不管是從時間還是精力分配來說,早飯都只是個搭頭。
這麽吃肯定就快不了,所以等吃完,也就差不多快午時了。
新娘剛進門頭幾天的活動都差不多,無非就是認認人。
安國府的人林黛玉雖然認得差不多,不過那會兒是當客人認的,如今換了個身份,自然是要重新認一次的。
林黛玉坐在正堂,顧慶之在她身邊一站,先進來的就是顧慶之手下已經漲到三十二人、以崔頤鳴為首的錦衣衛小隊伍。

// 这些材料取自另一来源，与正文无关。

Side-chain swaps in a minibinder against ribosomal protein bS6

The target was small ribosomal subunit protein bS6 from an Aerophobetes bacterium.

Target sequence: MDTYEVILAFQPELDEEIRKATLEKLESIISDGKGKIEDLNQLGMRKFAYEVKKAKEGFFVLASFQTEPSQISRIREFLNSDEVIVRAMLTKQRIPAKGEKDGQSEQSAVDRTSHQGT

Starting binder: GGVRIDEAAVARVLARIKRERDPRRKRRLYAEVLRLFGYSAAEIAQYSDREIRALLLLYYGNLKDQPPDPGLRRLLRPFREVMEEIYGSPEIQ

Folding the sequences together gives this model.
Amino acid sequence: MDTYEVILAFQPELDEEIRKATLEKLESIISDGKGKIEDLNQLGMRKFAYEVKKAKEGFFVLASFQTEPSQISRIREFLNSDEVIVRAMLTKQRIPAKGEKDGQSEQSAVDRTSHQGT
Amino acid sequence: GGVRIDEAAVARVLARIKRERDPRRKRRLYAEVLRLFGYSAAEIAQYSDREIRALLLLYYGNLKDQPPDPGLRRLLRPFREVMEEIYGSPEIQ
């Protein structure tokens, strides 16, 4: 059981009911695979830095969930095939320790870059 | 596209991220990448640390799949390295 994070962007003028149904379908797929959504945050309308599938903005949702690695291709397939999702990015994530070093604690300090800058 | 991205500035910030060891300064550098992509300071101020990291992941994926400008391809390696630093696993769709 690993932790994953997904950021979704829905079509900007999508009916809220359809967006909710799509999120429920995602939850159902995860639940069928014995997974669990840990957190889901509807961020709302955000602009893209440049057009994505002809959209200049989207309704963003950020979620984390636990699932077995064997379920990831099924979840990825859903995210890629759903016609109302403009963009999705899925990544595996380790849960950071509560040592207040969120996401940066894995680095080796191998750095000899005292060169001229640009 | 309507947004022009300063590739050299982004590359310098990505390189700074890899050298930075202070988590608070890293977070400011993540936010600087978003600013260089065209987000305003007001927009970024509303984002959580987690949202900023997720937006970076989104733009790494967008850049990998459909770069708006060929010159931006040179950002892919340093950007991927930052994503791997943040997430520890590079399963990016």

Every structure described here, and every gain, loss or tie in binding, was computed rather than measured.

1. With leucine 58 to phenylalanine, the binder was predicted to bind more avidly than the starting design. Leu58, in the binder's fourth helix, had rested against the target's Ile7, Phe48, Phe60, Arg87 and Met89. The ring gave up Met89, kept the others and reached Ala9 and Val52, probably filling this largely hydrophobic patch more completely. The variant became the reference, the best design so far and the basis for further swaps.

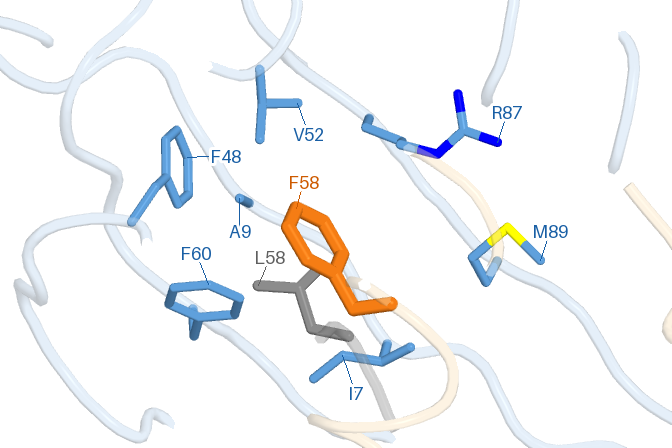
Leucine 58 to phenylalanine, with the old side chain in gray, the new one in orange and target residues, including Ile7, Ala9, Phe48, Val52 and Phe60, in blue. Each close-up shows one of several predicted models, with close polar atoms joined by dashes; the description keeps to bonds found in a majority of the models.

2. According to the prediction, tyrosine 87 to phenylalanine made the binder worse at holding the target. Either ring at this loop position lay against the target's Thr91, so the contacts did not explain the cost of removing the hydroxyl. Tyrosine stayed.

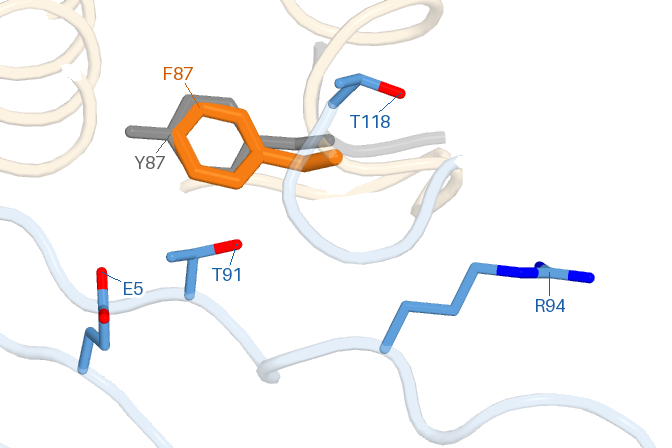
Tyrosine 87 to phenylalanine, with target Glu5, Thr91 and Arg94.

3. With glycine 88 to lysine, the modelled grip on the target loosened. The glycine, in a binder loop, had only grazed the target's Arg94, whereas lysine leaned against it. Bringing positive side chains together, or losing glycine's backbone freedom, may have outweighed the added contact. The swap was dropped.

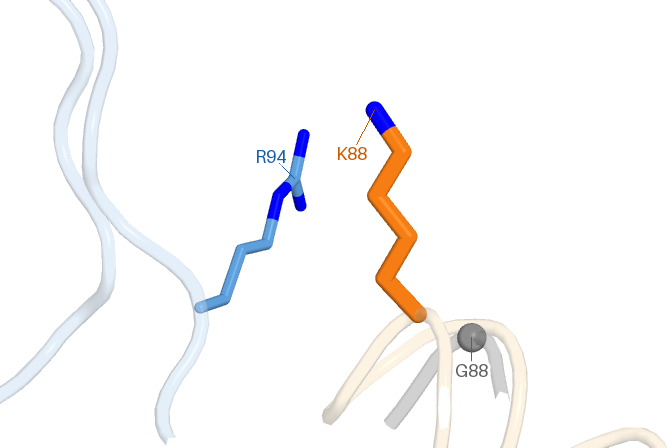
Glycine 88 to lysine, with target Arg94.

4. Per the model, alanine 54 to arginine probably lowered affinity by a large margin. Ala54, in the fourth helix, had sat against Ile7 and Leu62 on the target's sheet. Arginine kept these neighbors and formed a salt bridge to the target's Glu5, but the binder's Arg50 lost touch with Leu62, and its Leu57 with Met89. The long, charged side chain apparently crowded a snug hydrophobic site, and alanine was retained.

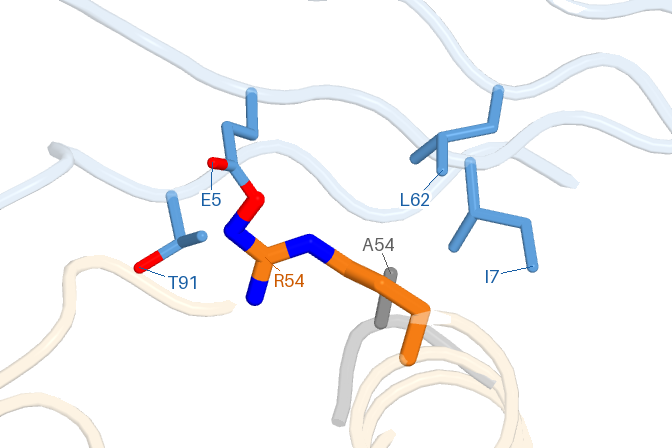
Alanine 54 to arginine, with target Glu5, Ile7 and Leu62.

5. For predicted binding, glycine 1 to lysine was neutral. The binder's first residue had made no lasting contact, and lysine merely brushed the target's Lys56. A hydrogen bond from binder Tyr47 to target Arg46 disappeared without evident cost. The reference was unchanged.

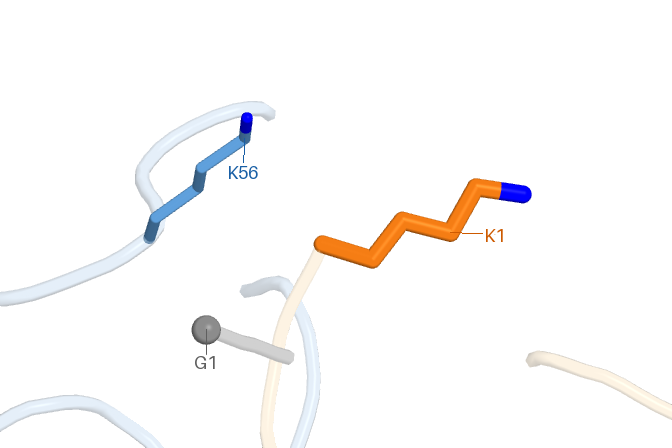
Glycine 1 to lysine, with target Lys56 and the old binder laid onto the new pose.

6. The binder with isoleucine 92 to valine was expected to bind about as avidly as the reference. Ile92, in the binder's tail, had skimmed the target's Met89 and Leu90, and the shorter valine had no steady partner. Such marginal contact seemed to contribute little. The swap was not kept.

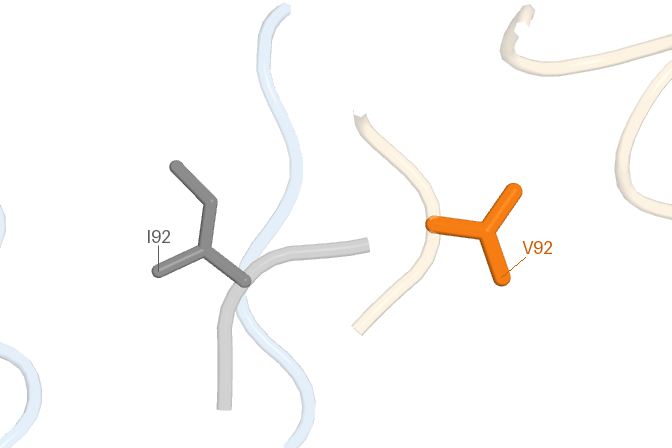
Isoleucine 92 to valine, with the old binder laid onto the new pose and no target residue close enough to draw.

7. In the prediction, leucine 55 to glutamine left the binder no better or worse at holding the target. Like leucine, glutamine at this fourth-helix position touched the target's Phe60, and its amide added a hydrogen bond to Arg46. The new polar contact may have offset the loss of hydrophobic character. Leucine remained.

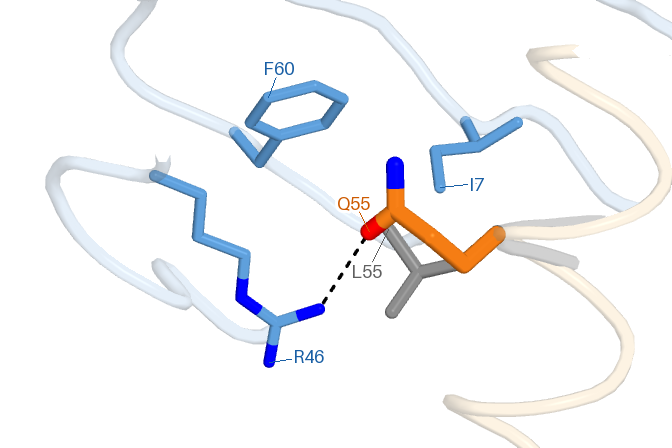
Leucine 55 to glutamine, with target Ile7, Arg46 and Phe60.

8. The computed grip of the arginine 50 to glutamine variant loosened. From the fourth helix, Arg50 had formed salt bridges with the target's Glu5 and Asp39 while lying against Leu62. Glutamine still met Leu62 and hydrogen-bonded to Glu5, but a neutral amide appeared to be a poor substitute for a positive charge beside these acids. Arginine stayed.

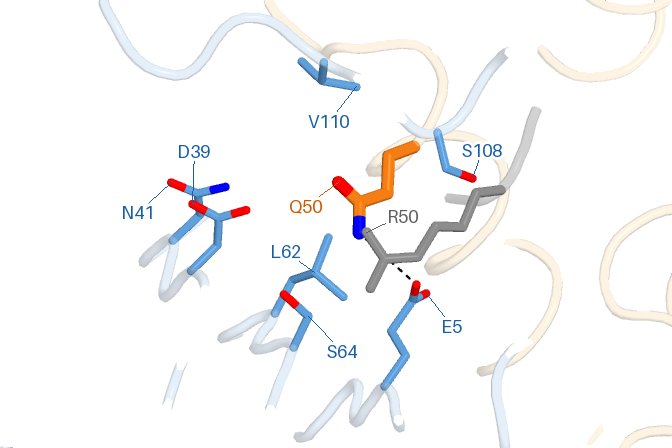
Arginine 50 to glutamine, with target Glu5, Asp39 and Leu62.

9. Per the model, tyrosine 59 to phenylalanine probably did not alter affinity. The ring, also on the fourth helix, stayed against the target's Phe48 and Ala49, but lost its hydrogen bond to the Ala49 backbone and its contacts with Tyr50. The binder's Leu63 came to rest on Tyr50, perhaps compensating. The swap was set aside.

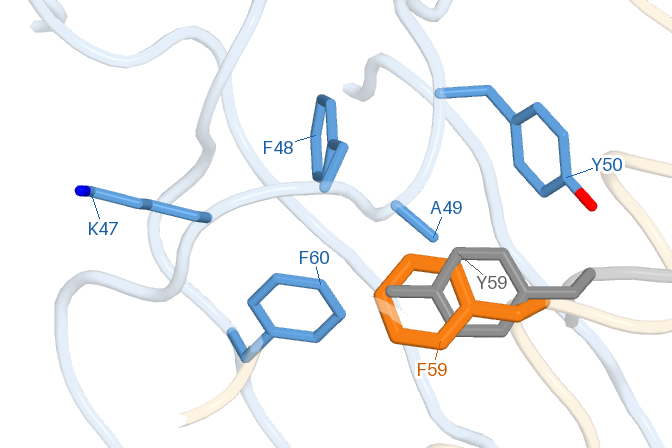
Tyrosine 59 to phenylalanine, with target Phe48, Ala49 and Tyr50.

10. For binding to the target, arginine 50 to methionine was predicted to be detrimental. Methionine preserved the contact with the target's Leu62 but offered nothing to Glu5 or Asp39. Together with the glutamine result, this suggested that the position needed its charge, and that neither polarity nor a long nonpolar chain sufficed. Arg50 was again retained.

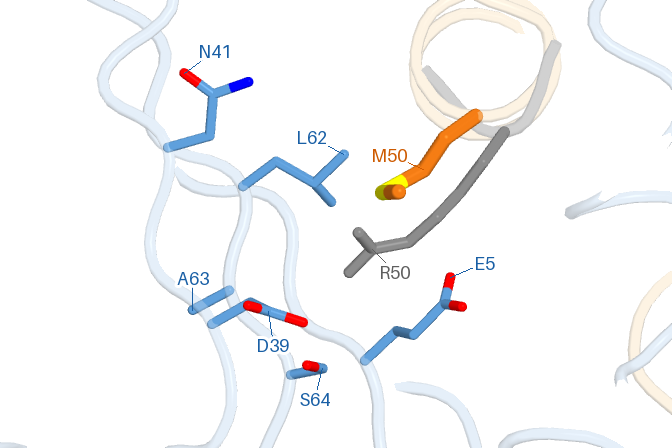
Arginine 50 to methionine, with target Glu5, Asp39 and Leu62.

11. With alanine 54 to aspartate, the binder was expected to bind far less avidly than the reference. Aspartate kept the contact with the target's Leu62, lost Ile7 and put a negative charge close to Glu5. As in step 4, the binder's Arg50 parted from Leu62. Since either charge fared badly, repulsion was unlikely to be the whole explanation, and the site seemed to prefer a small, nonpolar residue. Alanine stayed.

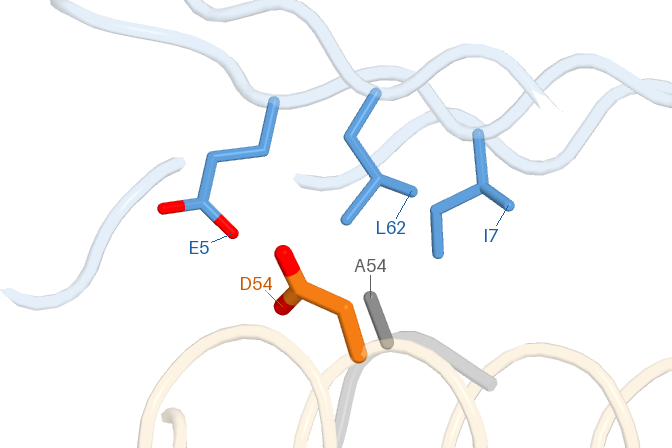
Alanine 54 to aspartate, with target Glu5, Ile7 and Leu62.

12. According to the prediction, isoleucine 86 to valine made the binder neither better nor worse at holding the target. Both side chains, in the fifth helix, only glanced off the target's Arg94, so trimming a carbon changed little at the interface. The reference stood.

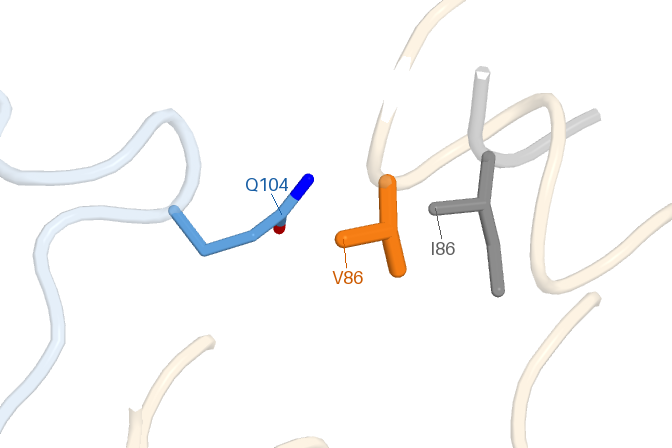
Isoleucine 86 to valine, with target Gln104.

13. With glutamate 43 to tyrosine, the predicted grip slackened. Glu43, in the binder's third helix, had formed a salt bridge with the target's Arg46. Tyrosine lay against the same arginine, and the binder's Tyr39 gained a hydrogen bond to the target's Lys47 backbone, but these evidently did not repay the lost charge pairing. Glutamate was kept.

顧慶之手下這些錦衣衛,雖然都識字——不會的也被他請人教了些,不過本質上都是小戶人家,雖然前頭想好了要怎麽恭敬怎麽行禮,但是人一緊張,那肯定還是按照潛意識來啊。
“嫂子好!”
顧慶之笑了兩聲,“你們是會拉關系的。”
林黛玉小時候就跟林如海四處逛過的,真算起來,船工挑夫都見過不少的,跟這些人比起來,錦衣衛都算是天了。
她笑道:“昨兒宴席可吃得痛快?”
緊張的時候叫了一聲嫂子,反應過來可就不能這麽叫了,崔頤鳴好好叫了一聲夫人,道:“宴席很好,大家都吃得很好。”
這邊說了兩句話,顧慶之又道:“外頭辦事就找他們,跟官府打交道也找他們。”
這些人不是家奴,都是自由身,還是官身,給他們發銀子要尋個名目,比方一個不怎麽費事兒又有很多收益的差事。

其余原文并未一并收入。